WHAT THIS TASK INVOLVES: Write every line below out again exactly, images omitted.
(DATASET EXCERPTS Opens)
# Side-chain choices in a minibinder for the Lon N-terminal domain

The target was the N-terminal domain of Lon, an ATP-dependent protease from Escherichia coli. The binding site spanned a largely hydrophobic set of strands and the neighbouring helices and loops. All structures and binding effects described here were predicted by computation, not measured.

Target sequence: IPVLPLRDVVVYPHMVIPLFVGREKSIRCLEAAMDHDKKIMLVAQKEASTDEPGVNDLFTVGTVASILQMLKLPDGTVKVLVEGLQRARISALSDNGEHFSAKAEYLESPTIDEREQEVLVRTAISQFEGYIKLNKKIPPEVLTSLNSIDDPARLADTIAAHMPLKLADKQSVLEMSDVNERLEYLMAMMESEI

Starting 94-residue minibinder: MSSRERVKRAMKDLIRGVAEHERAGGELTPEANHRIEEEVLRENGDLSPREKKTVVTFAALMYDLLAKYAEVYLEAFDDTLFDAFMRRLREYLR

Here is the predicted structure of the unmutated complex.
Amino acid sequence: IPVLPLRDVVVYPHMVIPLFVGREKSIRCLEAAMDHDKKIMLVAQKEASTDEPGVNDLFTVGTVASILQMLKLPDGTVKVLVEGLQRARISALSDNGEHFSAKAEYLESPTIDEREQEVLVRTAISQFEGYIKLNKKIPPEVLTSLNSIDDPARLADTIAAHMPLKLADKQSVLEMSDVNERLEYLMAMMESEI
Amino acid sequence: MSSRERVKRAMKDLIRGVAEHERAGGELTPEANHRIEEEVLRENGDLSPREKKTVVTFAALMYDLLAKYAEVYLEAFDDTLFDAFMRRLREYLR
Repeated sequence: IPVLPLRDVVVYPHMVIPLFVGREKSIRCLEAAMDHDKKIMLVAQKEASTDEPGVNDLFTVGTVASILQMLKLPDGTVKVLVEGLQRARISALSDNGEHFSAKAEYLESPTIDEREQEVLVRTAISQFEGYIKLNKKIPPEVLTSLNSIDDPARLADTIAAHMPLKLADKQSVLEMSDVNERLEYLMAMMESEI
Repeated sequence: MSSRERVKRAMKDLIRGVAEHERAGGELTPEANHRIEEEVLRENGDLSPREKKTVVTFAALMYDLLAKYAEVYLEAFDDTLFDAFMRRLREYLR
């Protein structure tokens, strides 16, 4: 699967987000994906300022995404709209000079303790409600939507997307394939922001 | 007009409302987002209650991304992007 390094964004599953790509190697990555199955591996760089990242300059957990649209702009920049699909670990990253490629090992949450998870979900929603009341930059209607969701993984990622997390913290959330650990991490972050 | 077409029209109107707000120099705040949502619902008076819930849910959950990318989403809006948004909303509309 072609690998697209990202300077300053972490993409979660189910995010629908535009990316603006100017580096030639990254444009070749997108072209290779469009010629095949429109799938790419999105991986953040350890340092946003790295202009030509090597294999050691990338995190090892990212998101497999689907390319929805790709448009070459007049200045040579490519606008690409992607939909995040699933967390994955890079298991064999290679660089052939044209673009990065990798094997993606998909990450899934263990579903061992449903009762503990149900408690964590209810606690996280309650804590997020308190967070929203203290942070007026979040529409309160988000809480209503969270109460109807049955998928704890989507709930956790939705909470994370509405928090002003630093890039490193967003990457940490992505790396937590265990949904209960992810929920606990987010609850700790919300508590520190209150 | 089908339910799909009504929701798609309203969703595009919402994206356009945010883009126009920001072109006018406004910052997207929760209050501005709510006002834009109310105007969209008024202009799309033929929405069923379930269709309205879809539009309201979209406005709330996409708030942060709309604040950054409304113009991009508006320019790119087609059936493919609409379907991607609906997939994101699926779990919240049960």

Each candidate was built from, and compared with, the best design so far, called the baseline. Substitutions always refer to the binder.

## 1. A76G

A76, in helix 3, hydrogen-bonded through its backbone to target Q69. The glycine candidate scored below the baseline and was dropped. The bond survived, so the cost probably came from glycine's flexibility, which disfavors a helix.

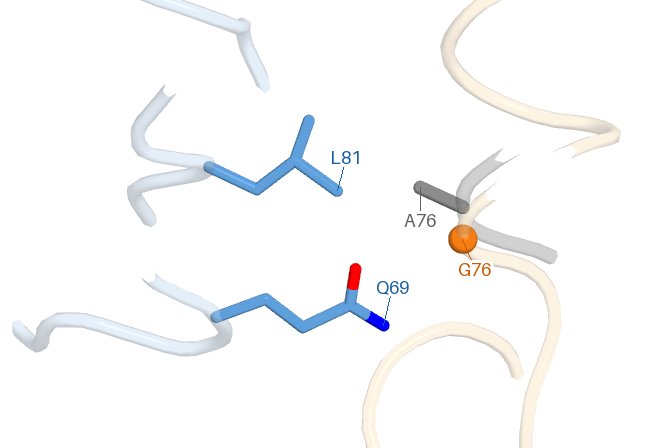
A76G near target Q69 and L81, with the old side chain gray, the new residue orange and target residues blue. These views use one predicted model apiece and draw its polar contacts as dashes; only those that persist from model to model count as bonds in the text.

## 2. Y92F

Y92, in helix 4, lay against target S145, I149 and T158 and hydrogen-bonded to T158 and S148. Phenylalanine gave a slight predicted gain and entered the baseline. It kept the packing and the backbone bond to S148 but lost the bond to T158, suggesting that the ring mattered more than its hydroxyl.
(DATASET EXCERPTS Closes)
TASK SOLUTION:
# Side-chain choices in a minibinder for the Lon N-terminal domain

The target was the N-terminal domain of Lon, an ATP-dependent protease from Escherichia coli. The binding site spanned a largely hydrophobic set of strands and the neighbouring helices and loops. All structures and binding effects described here were predicted by computation, not measured.

Target sequence: IPVLPLRDVVVYPHMVIPLFVGREKSIRCLEAAMDHDKKIMLVAQKEASTDEPGVNDLFTVGTVASILQMLKLPDGTVKVLVEGLQRARISALSDNGEHFSAKAEYLESPTIDEREQEVLVRTAISQFEGYIKLNKKIPPEVLTSLNSIDDPARLADTIAAHMPLKLADKQSVLEMSDVNERLEYLMAMMESEI

Starting 94-residue minibinder: MSSRERVKRAMKDLIRGVAEHERAGGELTPEANHRIEEEVLRENGDLSPREKKTVVTFAALMYDLLAKYAEVYLEAFDDTLFDAFMRRLREYLR

Here is the predicted structure of the unmutated complex.
Amino acid sequence: IPVLPLRDVVVYPHMVIPLFVGREKSIRCLEAAMDHDKKIMLVAQKEASTDEPGVNDLFTVGTVASILQMLKLPDGTVKVLVEGLQRARISALSDNGEHFSAKAEYLESPTIDEREQEVLVRTAISQFEGYIKLNKKIPPEVLTSLNSIDDPARLADTIAAHMPLKLADKQSVLEMSDVNERLEYLMAMMESEI
Amino acid sequence: MSSRERVKRAMKDLIRGVAEHERAGGELTPEANHRIEEEVLRENGDLSPREKKTVVTFAALMYDLLAKYAEVYLEAFDDTLFDAFMRRLREYLR
Repeated sequence: IPVLPLRDVVVYPHMVIPLFVGREKSIRCLEAAMDHDKKIMLVAQKEASTDEPGVNDLFTVGTVASILQMLKLPDGTVKVLVEGLQRARISALSDNGEHFSAKAEYLESPTIDEREQEVLVRTAISQFEGYIKLNKKIPPEVLTSLNSIDDPARLADTIAAHMPLKLADKQSVLEMSDVNERLEYLMAMMESEI
Repeated sequence: MSSRERVKRAMKDLIRGVAEHERAGGELTPEANHRIEEEVLRENGDLSPREKKTVVTFAALMYDLLAKYAEVYLEAFDDTLFDAFMRRLREYLR
């Protein structure tokens, strides 16, 4: 699967987000994906300022995404709209000079303790409600939507997307394939922001 | 007009409302987002209650991304992007 390094964004599953790509190697990555199955591996760089990242300059957990649209702009920049699909670990990253490629090992949450998870979900929603009341930059209607969701993984990622997390913290959330650990991490972050 | 077409029209109107707000120099705040949502619902008076819930849910959950990318989403809006948004909303509309 072609690998697209990202300077300053972490993409979660189910995010629908535009990316603006100017580096030639990254444009070749997108072209290779469009010629095949429109799938790419999105991986953040350890340092946003790295202009030509090597294999050691990338995190090892990212998101497999689907390319929805790709448009070459007049200045040579490519606008690409992607939909995040699933967390994955890079298991064999290679660089052939044209673009990065990798094997993606998909990450899934263990579903061992449903009762503990149900408690964590209810606690996280309650804590997020308190967070929203203290942070007026979040529409309160988000809480209503969270109460109807049955998928704890989507709930956790939705909470994370509405928090002003630093890039490193967003990457940490992505790396937590265990949904209960992810929920606990987010609850700790919300508590520190209150 | 089908339910799909009504929701798609309203969703595009919402994206356009945010883009126009920001072109006018406004910052997207929760209050501005709510006002834009109310105007969209008024202009799309033929929405069923379930269709309205879809539009309201979209406005709330996409708030942060709309604040950054409304113009991009508006320019790119087609059936493919609409379907991607609906997939994101699926779990919240049960």

Each candidate was built from, and compared with, the best design so far, called the baseline. Substitutions always refer to the binder.

## 1. A76G

A76, in helix 3, hydrogen-bonded through its backbone to target Q69. The glycine candidate scored below the baseline and was dropped. The bond survived, so the cost probably came from glycine's flexibility, which disfavors a helix.

A76G near target Q69 and L81, with the old side chain gray, the new residue orange and target residues blue. These views use one predicted model apiece and draw its polar contacts as dashes; only those that persist from model to model count as bonds in the text.

## 2. Y92F

Y92, in helix 4, lay against target S145, I149 and T158 and hydrogen-bonded to T158 and S148. Phenylalanine gave a slight predicted gain and entered the baseline. It kept the packing and the backbone bond to S148 but lost the bond to T158, suggesting that the ring mattered more than its hydroxyl.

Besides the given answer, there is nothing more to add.